INPUT Start Marker

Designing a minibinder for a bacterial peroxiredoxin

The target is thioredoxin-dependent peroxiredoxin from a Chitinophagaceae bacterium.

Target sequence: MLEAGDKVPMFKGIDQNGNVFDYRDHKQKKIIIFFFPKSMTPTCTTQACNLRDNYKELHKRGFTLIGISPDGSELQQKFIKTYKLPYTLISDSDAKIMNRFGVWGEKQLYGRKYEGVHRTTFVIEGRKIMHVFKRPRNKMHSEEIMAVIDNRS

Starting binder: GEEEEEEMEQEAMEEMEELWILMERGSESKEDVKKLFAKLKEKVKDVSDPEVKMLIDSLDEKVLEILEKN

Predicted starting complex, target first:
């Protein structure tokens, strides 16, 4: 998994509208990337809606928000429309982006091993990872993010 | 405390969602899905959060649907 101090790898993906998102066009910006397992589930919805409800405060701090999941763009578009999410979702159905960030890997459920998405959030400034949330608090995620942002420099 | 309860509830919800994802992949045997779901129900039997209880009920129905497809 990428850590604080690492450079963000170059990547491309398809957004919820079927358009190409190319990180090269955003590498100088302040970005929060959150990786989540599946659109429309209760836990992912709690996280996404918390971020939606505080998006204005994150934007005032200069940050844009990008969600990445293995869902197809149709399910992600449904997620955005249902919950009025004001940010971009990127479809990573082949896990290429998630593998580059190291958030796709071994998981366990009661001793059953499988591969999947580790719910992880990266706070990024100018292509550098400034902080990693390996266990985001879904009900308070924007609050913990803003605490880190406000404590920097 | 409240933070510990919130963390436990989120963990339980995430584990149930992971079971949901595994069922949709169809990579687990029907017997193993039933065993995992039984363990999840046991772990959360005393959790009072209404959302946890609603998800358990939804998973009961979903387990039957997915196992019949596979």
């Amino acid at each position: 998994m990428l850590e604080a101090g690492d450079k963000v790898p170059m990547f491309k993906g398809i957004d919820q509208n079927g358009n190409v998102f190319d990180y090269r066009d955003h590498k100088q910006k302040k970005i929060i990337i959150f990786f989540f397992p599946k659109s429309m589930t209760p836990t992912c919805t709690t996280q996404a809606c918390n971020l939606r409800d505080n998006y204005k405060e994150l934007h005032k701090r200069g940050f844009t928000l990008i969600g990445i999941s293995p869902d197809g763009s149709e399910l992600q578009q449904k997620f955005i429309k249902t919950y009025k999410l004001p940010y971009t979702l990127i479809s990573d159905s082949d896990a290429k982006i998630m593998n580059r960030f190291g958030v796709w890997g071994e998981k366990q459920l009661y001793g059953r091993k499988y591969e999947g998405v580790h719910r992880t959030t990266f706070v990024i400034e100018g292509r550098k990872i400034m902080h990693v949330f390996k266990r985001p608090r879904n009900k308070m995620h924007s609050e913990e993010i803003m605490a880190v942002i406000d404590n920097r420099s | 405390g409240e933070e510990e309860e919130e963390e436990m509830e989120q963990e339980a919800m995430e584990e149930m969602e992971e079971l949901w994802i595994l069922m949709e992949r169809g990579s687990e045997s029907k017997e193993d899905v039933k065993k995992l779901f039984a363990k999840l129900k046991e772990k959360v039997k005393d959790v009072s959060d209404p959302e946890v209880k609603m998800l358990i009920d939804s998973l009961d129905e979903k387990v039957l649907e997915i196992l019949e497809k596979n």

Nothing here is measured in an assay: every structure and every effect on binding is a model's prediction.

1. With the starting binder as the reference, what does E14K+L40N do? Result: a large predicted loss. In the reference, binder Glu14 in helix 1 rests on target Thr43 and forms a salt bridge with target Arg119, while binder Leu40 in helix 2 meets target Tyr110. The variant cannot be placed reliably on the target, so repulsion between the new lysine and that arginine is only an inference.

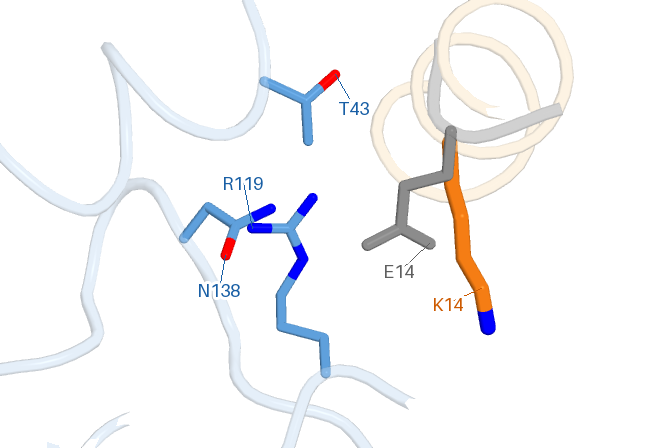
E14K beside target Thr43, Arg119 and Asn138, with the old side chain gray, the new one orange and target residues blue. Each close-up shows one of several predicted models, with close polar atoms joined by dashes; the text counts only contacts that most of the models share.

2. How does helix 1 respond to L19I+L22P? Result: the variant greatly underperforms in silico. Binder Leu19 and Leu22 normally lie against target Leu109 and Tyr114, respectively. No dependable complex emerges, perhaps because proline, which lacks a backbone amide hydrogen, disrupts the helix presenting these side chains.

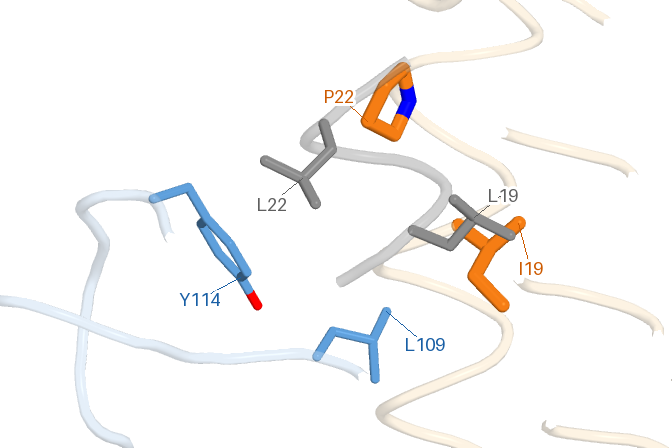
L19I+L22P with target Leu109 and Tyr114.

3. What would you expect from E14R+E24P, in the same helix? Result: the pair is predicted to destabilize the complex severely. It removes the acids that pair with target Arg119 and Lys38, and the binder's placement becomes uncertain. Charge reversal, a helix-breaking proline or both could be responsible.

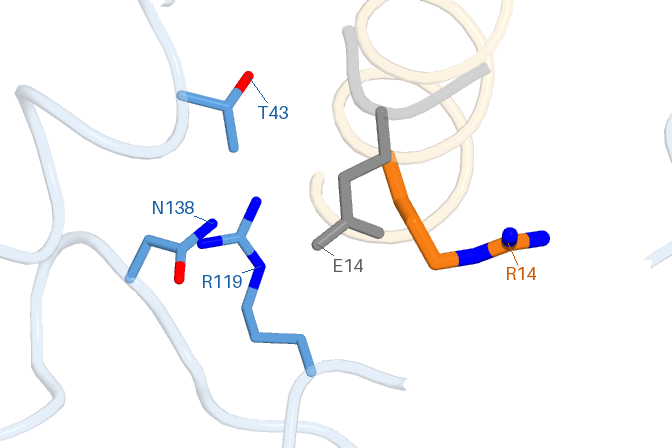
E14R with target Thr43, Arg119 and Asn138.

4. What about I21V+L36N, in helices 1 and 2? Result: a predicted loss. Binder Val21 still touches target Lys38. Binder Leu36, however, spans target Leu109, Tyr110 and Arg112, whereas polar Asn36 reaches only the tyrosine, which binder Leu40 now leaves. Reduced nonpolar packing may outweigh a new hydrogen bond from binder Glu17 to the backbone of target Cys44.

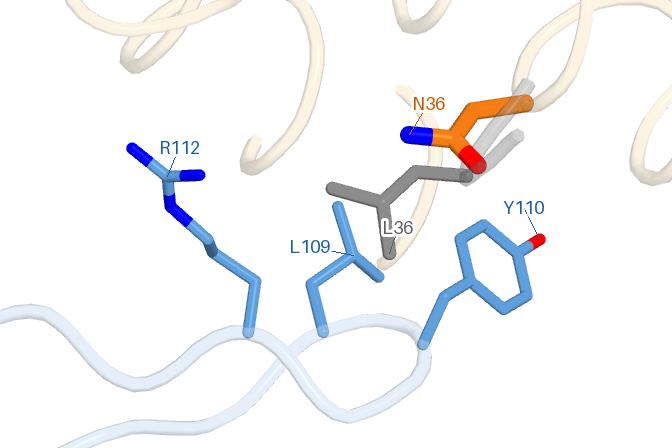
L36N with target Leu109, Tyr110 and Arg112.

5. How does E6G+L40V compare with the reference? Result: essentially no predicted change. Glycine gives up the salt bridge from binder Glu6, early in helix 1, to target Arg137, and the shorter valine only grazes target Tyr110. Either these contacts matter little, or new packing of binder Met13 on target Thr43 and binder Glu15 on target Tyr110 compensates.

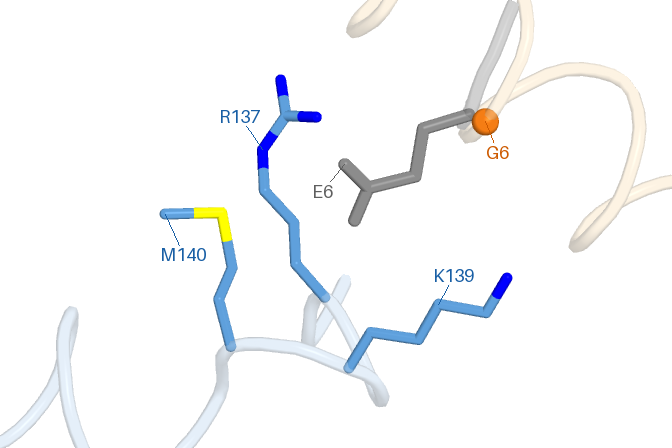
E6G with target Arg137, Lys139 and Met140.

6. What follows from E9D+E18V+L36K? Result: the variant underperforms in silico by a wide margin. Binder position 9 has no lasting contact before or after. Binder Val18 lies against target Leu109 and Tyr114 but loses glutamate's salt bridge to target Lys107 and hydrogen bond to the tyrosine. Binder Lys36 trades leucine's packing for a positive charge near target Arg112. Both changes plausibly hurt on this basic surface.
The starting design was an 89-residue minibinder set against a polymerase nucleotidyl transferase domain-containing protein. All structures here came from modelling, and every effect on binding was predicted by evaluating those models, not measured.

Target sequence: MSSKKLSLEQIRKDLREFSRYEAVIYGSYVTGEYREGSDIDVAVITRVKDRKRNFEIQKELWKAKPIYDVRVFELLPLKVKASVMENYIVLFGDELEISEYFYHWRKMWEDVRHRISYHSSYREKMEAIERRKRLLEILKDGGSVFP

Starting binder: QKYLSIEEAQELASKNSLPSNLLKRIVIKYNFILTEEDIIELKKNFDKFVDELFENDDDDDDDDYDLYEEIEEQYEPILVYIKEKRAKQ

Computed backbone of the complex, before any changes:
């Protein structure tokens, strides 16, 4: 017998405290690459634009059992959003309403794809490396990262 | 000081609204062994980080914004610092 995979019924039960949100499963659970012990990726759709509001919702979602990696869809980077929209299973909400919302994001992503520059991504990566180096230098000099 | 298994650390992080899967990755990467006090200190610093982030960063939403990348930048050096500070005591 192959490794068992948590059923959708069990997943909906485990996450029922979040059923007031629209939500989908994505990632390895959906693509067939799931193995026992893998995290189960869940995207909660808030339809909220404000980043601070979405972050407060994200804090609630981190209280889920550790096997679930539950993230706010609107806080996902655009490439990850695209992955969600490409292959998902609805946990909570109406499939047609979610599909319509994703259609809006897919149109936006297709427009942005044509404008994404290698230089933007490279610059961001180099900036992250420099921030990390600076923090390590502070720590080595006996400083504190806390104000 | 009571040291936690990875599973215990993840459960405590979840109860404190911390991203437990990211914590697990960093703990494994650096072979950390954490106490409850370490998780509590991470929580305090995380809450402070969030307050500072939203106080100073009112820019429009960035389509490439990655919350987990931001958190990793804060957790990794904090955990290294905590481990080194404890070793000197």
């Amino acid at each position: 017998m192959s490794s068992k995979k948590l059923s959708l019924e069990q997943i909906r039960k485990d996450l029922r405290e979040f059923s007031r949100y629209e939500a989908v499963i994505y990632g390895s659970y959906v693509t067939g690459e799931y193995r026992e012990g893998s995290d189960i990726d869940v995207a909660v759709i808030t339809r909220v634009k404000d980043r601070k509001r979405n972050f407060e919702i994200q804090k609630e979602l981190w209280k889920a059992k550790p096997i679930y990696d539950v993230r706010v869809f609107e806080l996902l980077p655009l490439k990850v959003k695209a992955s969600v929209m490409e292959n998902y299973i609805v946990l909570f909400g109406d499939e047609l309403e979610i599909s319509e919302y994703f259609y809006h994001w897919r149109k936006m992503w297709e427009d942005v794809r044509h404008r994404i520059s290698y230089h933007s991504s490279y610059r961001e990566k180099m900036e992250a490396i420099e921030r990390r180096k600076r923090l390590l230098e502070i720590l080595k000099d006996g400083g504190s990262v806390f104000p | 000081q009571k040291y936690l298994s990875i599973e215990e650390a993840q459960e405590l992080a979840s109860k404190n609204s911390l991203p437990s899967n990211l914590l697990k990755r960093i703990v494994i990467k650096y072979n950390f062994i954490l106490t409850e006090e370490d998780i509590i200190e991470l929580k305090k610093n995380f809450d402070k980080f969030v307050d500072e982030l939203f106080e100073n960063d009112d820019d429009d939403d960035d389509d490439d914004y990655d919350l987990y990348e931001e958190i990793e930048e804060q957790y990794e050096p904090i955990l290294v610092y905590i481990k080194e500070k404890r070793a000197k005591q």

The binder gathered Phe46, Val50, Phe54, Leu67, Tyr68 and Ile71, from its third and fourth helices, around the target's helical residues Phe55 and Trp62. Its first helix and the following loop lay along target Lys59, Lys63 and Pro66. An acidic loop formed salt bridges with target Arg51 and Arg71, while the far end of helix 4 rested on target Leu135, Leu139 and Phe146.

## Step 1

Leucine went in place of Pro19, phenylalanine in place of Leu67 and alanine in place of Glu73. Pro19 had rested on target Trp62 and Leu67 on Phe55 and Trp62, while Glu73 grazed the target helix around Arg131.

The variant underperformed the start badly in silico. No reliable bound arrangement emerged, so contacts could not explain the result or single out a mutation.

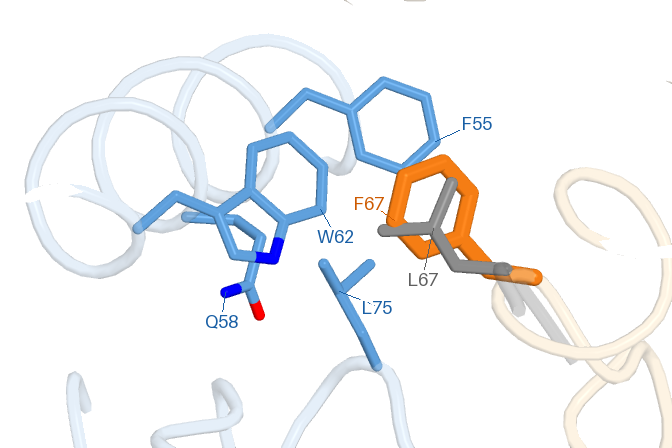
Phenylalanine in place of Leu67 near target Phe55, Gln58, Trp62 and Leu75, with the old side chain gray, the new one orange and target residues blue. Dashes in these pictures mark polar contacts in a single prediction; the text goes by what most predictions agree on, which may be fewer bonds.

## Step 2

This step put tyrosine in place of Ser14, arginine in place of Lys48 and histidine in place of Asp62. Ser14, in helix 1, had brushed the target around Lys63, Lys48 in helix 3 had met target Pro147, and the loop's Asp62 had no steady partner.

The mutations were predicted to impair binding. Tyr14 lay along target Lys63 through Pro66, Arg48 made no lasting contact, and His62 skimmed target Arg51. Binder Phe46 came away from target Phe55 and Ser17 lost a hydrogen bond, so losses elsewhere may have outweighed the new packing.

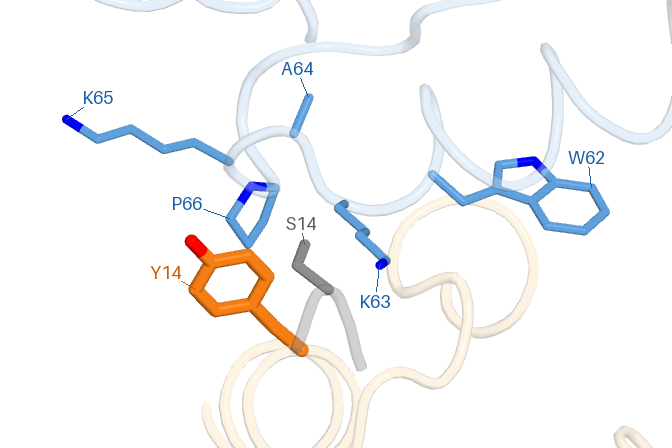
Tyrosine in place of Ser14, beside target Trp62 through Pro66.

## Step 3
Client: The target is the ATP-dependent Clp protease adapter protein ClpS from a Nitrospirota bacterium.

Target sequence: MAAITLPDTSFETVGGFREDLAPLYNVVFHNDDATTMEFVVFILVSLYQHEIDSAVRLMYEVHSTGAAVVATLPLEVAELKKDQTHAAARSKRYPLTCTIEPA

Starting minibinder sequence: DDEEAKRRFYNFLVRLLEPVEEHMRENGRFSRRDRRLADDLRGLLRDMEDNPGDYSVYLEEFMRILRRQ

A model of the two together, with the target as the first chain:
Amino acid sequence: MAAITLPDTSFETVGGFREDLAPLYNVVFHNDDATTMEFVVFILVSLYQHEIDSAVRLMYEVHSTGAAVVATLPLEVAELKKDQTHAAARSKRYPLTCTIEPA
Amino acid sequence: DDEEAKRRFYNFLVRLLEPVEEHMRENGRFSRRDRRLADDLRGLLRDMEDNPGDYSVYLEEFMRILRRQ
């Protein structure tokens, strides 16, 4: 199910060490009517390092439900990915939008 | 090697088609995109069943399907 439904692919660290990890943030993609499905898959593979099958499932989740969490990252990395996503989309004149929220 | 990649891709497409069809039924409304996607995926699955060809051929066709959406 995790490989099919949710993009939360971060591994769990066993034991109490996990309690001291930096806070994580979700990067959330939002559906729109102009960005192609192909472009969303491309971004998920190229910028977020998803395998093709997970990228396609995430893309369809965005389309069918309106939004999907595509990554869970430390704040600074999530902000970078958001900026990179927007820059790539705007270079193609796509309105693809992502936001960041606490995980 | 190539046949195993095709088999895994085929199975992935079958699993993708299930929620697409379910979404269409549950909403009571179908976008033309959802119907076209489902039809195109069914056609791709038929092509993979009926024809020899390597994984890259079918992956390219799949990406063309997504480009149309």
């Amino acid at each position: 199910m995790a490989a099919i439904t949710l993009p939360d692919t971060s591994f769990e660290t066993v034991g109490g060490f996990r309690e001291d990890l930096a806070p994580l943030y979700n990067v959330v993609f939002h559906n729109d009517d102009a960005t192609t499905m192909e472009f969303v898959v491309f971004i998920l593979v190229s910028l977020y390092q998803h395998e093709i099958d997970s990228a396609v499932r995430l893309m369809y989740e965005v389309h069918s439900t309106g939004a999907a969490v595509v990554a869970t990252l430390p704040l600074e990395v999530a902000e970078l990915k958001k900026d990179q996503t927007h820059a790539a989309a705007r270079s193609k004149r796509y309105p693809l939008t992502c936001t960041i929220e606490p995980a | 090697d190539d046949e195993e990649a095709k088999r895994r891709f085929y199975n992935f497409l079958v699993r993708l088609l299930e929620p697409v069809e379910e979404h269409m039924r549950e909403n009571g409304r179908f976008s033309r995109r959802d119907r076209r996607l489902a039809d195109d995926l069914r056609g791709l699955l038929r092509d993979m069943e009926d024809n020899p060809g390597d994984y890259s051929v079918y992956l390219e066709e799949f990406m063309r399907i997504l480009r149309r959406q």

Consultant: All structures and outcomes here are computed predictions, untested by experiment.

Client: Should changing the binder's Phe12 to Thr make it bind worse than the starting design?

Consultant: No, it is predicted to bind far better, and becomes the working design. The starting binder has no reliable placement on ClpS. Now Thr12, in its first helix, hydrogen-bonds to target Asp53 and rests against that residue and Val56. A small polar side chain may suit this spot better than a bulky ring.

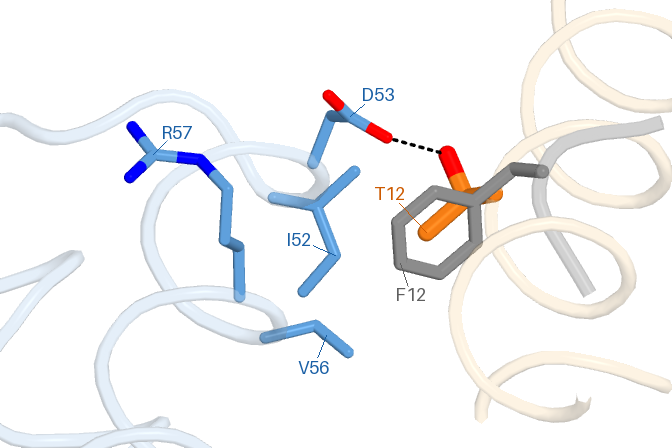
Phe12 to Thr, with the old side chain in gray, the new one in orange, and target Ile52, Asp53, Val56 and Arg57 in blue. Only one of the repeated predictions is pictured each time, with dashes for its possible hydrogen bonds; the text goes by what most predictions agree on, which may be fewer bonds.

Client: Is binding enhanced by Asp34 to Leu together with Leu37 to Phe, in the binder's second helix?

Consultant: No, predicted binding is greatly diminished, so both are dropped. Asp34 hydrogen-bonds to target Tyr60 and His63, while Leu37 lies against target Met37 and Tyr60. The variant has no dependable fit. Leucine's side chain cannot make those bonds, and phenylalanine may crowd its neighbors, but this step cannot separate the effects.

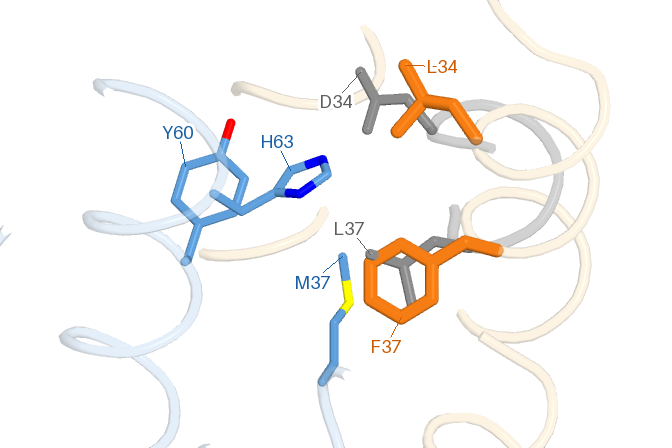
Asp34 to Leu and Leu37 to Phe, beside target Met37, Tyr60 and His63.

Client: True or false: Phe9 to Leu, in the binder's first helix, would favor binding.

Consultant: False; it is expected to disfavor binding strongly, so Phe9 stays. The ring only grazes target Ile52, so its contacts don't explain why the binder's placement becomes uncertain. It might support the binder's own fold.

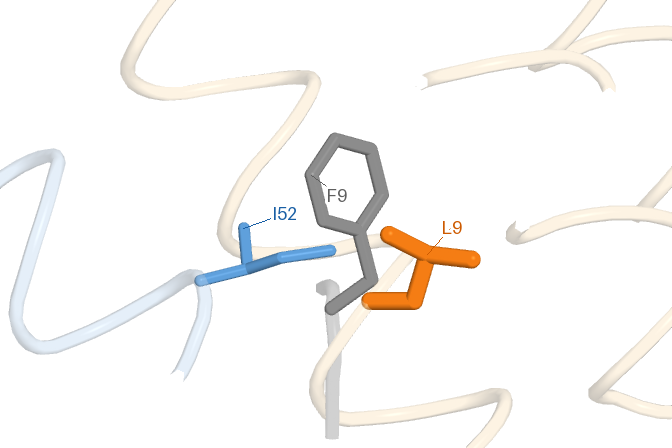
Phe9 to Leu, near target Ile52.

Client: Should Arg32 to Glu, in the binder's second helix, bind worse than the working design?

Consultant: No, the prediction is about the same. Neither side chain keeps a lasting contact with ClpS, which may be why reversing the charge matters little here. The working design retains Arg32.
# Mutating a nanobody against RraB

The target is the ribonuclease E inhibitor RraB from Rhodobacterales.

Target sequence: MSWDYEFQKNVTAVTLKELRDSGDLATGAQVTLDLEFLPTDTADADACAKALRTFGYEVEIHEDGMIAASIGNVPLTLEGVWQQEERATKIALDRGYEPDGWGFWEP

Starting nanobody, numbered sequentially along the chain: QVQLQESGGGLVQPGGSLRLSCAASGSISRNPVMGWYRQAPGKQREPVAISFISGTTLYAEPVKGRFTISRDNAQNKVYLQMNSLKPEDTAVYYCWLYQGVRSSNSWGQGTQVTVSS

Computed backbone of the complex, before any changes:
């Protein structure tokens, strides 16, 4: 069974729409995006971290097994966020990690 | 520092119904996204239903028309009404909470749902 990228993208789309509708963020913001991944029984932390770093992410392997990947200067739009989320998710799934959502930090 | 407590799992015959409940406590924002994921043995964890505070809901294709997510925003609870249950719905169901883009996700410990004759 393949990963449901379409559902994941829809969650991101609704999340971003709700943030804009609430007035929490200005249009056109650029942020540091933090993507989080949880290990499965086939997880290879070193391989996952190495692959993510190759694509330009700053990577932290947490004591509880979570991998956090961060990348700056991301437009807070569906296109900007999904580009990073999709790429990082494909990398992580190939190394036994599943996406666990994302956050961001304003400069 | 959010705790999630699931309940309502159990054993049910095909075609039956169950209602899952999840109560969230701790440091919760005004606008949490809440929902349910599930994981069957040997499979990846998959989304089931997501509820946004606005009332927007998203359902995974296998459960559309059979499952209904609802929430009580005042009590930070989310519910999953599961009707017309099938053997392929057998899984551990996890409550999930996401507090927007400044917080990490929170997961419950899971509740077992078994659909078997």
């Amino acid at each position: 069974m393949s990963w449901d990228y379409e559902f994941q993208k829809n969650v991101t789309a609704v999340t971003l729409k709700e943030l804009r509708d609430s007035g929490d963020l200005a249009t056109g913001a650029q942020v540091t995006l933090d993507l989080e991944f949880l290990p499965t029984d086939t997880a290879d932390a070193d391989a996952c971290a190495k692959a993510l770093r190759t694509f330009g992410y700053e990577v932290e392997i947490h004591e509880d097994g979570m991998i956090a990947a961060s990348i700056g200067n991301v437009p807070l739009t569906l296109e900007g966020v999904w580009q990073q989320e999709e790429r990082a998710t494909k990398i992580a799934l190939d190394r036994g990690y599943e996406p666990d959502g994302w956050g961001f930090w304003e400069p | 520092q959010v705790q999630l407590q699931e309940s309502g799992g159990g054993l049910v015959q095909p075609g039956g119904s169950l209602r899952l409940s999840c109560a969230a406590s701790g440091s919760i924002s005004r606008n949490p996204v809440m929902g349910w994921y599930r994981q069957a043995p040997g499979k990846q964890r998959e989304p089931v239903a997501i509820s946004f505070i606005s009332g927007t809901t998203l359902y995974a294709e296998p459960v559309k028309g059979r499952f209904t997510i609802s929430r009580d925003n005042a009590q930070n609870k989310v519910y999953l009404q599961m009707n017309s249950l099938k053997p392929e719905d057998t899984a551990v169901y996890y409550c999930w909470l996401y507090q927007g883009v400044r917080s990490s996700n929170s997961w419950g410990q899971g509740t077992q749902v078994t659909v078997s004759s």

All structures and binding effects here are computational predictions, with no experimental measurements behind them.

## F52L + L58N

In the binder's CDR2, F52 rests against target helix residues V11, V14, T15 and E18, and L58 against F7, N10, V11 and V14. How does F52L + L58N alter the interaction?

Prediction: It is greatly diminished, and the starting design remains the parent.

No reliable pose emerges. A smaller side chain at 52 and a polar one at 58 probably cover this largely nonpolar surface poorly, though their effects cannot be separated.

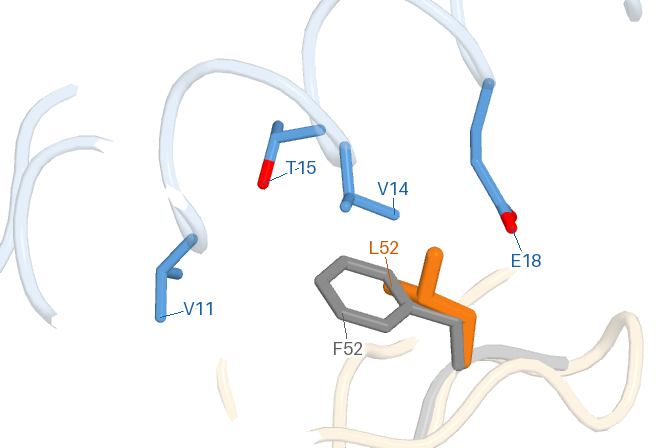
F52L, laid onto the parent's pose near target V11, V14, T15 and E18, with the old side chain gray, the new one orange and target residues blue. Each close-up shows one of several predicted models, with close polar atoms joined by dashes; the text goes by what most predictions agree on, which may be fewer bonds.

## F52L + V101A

INPUT End Marker

## DESCRIPTION OF THE TASK:
Lines containing the word "nanobody": copy every one of them from the records above.

## ANSWER:
# Mutating a nanobody against RraB
Starting nanobody, numbered sequentially along the chain: QVQLQESGGGLVQPGGSLRLSCAASGSISRNPVMGWYRQAPGKQREPVAISFISGTTLYAEPVKGRFTISRDNAQNKVYLQMNSLKPEDTAVYYCWLYQGVRSSNSWGQGTQVTVSS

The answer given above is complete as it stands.